The last thing I’ll say is on your work, which I enjoyed reading. As I mentioned above, it’s your life experience that informs the subject matter of your writing, and both pieces you sent me involve young men who are observing their lives and the people in their immediate vicinity (parents, friends, etc.) I expect this is why your professors aren’t pro-publishing — because right now that experience is not substantially unique, no matter how unique your voice or skill set may be. To me, the greatest books, and my favourite writers, bring me into worlds they’ve seen and experienced, and share their observations of life and human behaviour that come from those places. They make meaning out of the human condition, as all writers are obligated to do, but they make the journey exhilarating with backdrops and characters I wouldn’t otherwise know about. My first novel was about a young woman trying to figure out how to live on her own — not unique. I only gave it to a few people, and someone wanted to make a TV series out of it, but I declined and am very glad I did. I would hate to be known for that piece of work now. You strike me as someone with strong observational skill, and when you turn that outward it will open up so many worlds for you to write about. But, for now, I’d sit tight and develop your writing habits so you have a foundation to stand on when you’re out there having the singular experience of pursuing what interests you.

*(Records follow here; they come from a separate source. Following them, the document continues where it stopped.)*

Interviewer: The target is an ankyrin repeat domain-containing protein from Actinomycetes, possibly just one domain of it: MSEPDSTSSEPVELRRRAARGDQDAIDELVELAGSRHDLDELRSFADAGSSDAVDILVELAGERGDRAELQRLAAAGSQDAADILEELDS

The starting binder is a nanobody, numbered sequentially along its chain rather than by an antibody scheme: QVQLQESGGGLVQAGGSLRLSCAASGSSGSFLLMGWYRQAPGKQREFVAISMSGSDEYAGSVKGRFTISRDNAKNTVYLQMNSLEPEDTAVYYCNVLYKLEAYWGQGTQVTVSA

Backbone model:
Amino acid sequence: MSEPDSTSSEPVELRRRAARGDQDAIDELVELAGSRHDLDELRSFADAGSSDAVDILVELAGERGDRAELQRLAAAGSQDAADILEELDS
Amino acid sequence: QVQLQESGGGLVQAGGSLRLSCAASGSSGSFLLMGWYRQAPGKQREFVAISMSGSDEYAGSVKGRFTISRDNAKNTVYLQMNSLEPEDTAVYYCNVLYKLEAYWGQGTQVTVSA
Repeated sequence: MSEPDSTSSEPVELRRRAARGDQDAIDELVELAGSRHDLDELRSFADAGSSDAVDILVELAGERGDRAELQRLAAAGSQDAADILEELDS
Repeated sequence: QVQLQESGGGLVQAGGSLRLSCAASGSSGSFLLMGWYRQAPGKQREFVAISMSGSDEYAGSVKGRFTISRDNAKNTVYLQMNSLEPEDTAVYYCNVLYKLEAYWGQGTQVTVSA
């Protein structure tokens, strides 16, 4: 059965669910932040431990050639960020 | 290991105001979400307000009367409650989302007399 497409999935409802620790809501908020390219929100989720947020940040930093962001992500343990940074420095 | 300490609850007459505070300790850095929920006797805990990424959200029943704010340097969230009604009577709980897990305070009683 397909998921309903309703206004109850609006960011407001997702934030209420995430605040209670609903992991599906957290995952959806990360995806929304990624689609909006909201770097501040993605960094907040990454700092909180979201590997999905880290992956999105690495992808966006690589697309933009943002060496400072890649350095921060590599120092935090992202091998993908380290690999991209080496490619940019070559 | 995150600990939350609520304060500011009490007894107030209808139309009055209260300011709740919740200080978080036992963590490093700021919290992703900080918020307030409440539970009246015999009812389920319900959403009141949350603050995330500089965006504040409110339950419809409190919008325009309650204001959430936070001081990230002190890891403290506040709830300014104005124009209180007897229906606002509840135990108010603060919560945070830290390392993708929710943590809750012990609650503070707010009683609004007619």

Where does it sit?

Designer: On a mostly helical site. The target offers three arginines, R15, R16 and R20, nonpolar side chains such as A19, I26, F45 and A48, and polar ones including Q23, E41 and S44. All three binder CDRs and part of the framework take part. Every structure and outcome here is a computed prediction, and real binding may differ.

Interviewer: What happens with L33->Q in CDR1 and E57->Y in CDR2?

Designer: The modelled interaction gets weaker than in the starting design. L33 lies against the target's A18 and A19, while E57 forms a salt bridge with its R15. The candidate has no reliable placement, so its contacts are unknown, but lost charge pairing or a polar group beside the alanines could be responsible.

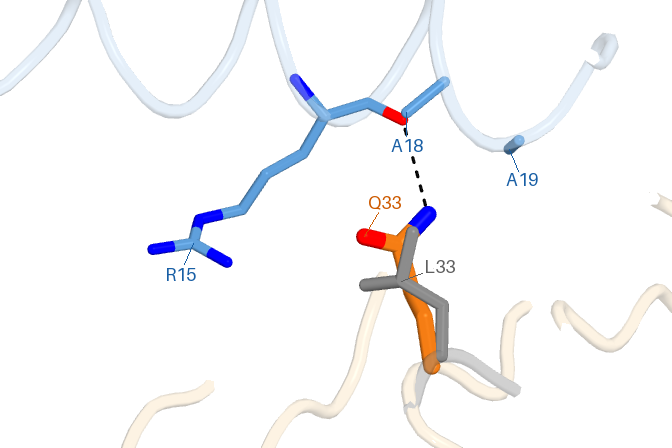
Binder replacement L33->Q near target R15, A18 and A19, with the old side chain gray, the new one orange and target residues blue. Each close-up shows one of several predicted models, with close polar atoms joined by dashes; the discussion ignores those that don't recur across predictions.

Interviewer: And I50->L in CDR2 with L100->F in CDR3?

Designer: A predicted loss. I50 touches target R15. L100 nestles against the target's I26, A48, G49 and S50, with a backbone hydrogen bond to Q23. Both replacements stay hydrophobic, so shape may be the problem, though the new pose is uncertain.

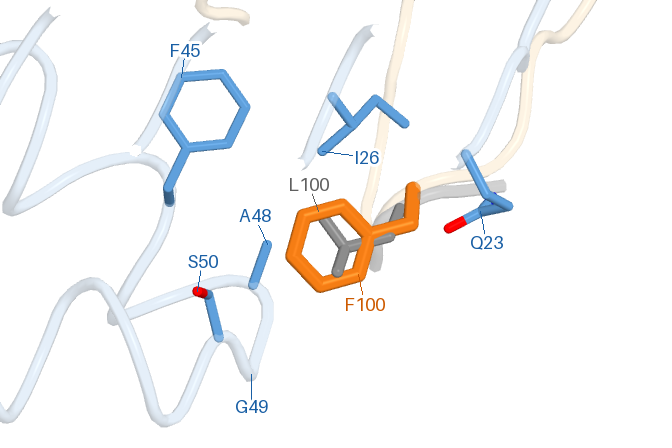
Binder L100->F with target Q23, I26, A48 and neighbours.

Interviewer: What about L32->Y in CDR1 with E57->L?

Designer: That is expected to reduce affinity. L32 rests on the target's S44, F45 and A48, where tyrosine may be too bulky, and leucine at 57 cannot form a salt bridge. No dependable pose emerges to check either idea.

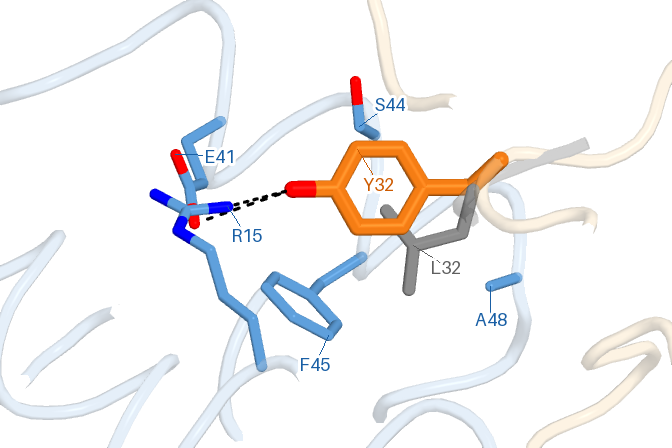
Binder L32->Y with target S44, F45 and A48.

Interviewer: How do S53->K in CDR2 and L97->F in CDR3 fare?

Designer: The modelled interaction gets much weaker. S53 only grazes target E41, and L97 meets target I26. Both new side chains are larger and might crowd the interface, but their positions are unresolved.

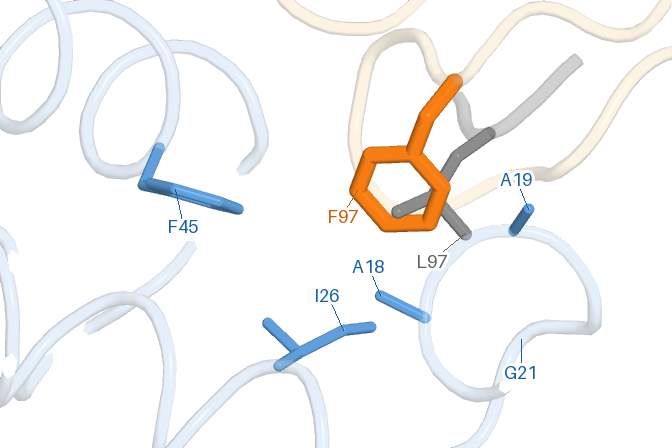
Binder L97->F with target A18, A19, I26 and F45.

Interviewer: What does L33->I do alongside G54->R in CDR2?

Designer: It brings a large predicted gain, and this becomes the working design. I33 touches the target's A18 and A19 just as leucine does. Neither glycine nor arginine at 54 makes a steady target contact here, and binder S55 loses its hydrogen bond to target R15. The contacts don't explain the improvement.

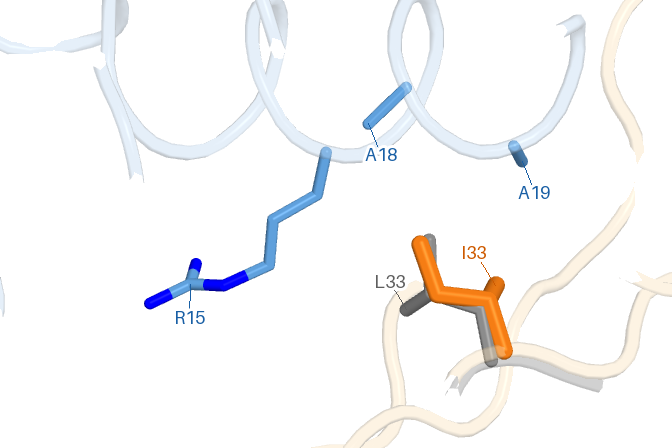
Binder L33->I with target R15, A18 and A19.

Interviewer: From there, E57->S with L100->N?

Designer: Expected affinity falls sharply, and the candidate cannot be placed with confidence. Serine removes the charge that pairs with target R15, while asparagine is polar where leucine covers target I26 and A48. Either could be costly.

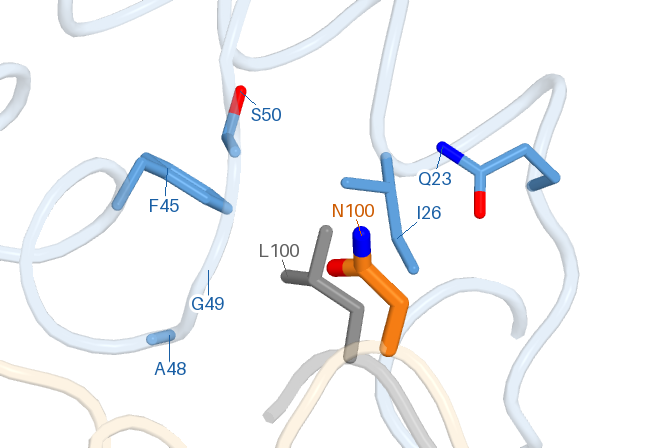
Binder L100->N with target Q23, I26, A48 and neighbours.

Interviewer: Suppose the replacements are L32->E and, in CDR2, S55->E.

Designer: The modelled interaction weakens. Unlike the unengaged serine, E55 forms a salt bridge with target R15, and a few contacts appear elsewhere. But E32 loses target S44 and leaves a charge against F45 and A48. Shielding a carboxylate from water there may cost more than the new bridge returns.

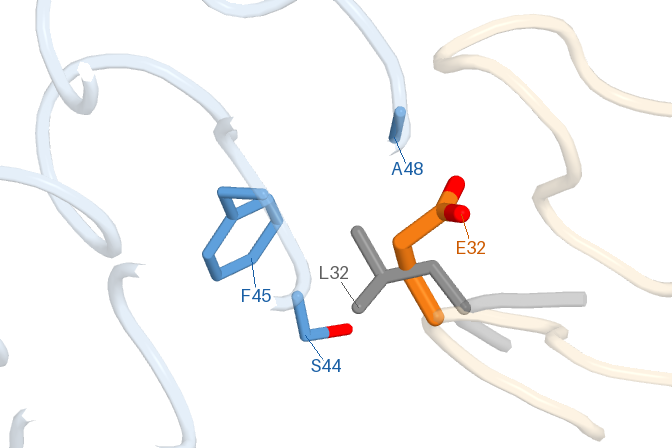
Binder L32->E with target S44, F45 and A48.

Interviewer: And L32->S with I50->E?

I really hope some of this is helpful to you. It’s a lot of information. No matter how confidently I state it, it is subjective. Use what works, discard what doesn’t. I think the strangest thing about writing is that you’re always writing about something from the past, but in the name of the future. People don’t understand how unsettling that can be, the mental time-travel of it all. Most people live life looking forward — earning money they’ll receive next week, or planning weddings, holidays, babies. Writers spend as much or more time thinking about the baby that was born, the holiday that was had, and the wedding that happened. To do that effectively without letting life pass you by it’s helpful to see the present moment for what it is: what you’ll be writing about tomorrow. So…make now interesting.